• _What you are asked to do_
From the first line of the data below, repeat each line exactly until you reach the line with "A model of the"; include that line too.

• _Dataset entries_
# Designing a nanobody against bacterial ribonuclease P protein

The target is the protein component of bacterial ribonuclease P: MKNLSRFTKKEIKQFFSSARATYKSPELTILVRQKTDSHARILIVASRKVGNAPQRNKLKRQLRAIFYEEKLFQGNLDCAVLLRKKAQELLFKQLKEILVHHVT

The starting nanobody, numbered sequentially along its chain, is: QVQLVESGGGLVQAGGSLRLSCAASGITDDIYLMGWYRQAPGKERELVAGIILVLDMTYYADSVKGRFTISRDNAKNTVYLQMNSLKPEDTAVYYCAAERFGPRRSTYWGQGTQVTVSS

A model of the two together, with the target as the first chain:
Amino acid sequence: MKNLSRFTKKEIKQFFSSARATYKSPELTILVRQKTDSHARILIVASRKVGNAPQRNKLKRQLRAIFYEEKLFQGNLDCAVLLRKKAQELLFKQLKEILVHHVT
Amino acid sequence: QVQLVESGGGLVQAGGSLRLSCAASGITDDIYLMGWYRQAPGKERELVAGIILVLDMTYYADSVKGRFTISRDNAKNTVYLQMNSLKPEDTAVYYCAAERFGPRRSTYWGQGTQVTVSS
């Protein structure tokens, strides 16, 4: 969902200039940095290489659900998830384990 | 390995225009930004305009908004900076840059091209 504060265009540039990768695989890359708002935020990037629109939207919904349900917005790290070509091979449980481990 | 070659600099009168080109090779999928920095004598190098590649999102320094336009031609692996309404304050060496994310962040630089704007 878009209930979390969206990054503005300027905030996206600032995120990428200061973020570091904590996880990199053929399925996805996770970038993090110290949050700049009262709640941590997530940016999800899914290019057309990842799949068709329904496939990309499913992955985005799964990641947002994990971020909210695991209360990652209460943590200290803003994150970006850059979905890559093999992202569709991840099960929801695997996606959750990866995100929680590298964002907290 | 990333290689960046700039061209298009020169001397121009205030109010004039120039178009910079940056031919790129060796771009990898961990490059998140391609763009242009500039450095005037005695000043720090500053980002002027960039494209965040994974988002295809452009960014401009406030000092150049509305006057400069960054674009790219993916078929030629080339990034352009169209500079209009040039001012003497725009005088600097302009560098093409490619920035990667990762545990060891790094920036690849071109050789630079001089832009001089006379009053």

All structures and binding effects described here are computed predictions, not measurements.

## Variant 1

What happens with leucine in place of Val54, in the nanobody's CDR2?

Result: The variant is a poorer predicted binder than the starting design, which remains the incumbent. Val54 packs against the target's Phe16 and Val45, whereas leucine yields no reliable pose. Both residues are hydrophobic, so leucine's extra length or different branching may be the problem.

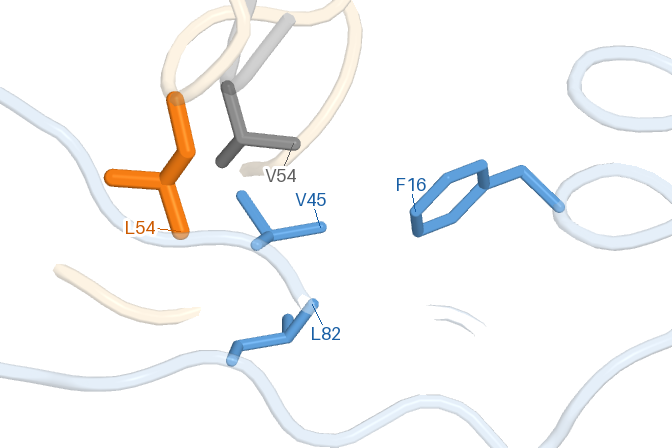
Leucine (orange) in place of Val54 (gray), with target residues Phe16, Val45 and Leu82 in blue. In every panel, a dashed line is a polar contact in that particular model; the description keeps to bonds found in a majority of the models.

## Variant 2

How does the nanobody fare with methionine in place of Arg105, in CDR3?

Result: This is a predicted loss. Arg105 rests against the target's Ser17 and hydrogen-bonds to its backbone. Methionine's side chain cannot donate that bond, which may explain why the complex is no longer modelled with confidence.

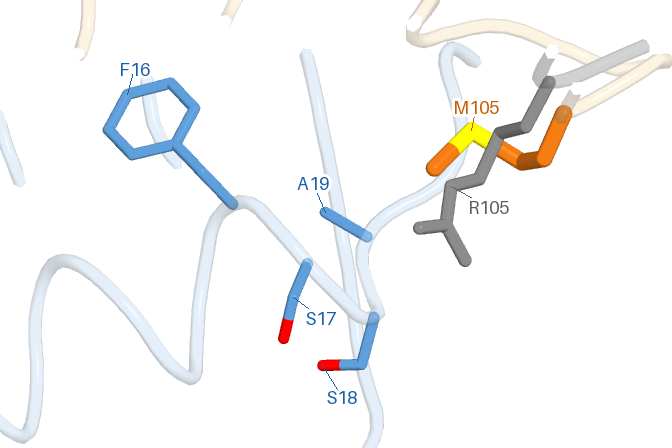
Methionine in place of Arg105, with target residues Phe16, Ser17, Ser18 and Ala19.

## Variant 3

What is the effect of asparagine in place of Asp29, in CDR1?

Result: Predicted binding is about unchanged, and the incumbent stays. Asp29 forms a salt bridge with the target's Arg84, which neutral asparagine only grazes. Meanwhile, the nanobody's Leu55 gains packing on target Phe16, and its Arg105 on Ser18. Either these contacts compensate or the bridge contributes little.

• _Output for this exercise_
# Designing a nanobody against bacterial ribonuclease P protein

The target is the protein component of bacterial ribonuclease P: MKNLSRFTKKEIKQFFSSARATYKSPELTILVRQKTDSHARILIVASRKVGNAPQRNKLKRQLRAIFYEEKLFQGNLDCAVLLRKKAQELLFKQLKEILVHHVT

The starting nanobody, numbered sequentially along its chain, is: QVQLVESGGGLVQAGGSLRLSCAASGITDDIYLMGWYRQAPGKERELVAGIILVLDMTYYADSVKGRFTISRDNAKNTVYLQMNSLKPEDTAVYYCAAERFGPRRSTYWGQGTQVTVSS

A model of the two together, with the target as the first chain:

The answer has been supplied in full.